Background: At the time of feasibility work and final design of the trial there was no randomised control trial evidence for the long-term risks and benefits of hormone replacement therapy. Observational studies had suggested that long term use of estrogen was likely to be associated, amongst other things, with reduced risks of osteoporosis and ischaemic heart disease and increased risks of breast and endometrial cancer. Concomitant use of progestogens had been shown to protect against endometrial cancer, but there were few data showing how progestogen might affect estrogen actions on other conditions. Disease specific risks from observational studies suggested that, overall, long-term HRT was likely to be beneficial. Several studies showed that mortality from all causes was lower in HRT users than in non-users. Some secondary cardiovascular prevention trials were ongoing but evidence was also required for a range of outcomes in healthy women. The WISDOM trial was designed to compare combined estrogen and progestogen versus placebo, and estrogen alone versus combined estrogen and progestogen. During the development of WISDOM the Women's Health Initiative trial was designed, funded and started in the US.

Design: Randomised, placebo, controlled, trial.

Methods: The trial was set in general practices in the UK (384), Australia (94), and New Zealand (24). In these practices 284175 women aged 50-69 years were registered with 226282 potentially eligible. We sought to randomise 22300 postmenopausal women aged 50 - 69 and treat for ten years. The interventions were: conjugated equine estrogens, 0.625 mg orally daily; conjugated equine estrogens plus medroxyprogesterone acetate 2.5/5.0 mg orally daily; matched placebo. Primary outcome measures were: major cardiovascular disease, osteoporotic fractures, breast cancer and dementia. Secondary outcomes were: other cancers, all cause death, venous thromboembolism and cerebro-vascular disease.

Results: The trial was prematurely closed during recruitment following publication of early results from the Women's Health Initiative.
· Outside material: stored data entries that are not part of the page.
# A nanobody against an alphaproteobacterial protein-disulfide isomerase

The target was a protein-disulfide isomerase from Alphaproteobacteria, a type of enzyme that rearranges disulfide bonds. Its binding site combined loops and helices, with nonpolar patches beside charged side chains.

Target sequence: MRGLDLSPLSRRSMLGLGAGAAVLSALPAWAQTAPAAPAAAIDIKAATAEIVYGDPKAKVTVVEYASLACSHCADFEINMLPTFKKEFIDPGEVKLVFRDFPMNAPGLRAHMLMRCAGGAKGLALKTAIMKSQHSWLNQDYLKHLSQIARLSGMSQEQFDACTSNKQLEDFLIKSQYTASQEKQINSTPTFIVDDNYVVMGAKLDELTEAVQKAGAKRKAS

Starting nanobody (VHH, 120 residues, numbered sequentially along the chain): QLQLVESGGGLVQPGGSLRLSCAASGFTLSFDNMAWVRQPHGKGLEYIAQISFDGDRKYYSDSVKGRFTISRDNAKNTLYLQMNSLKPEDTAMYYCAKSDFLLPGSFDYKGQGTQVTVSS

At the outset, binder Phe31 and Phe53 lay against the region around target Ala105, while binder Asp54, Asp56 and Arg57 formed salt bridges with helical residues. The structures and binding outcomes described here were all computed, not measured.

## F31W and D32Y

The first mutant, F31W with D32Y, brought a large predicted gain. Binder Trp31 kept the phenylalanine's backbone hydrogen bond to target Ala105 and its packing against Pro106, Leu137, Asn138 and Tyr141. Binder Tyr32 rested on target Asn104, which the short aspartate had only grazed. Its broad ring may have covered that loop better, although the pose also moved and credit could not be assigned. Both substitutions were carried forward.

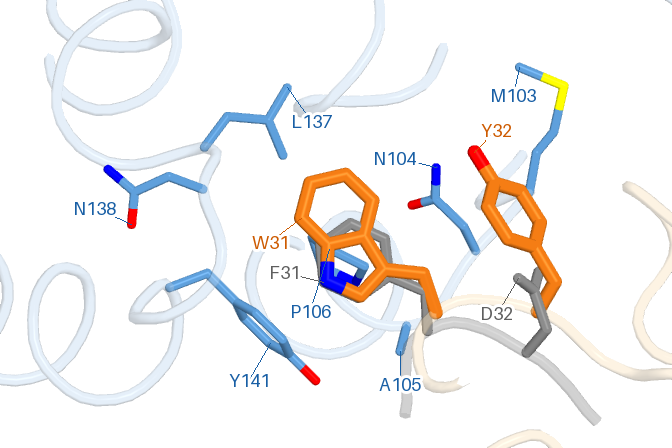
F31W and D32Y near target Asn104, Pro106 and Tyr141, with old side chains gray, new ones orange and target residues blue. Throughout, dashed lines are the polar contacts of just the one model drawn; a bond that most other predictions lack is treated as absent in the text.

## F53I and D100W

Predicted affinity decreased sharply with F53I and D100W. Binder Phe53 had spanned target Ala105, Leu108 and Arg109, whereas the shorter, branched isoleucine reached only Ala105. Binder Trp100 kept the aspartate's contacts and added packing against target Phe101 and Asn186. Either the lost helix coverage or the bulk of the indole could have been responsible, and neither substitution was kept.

At the time of closure, 56583 had been screened, 8980 entered run-in, and 5694 (26% of target of 22,300) randomised. Those women randomised had received a mean of one year of therapy, mean age was 62.8 years and total follow-up time was 6491 person years.

Discussion: The WISDOM experience leads to some simple messages. The larger a trial is the more simple it needs to be to ensure cost effective and timely delivery. When a trial is very costly and beyond the resources of one country, funders and investigators should make every effort to develop international collaboration with joint funding.

Figure 1

Flowchart of trial procedures in WISDOM. ⁽¹⁾ In UK explanation given on individual basis. In NZ and Australia group sessions held and individual interviews held later with women who indicated interest in the trial. ⁽²⁾ In Australia tablets not held or issued by individual general practices. Participants collected trial medication from the co-ordinating centre's pharmacy. ⁽³⁾ In Australia blood samples taken at co-ordinating centre and results sent to GP.

Figure 2

WISDOM trial symptoms questionnaire.

Figure 3

Treatment allocation in the WISDOM trial.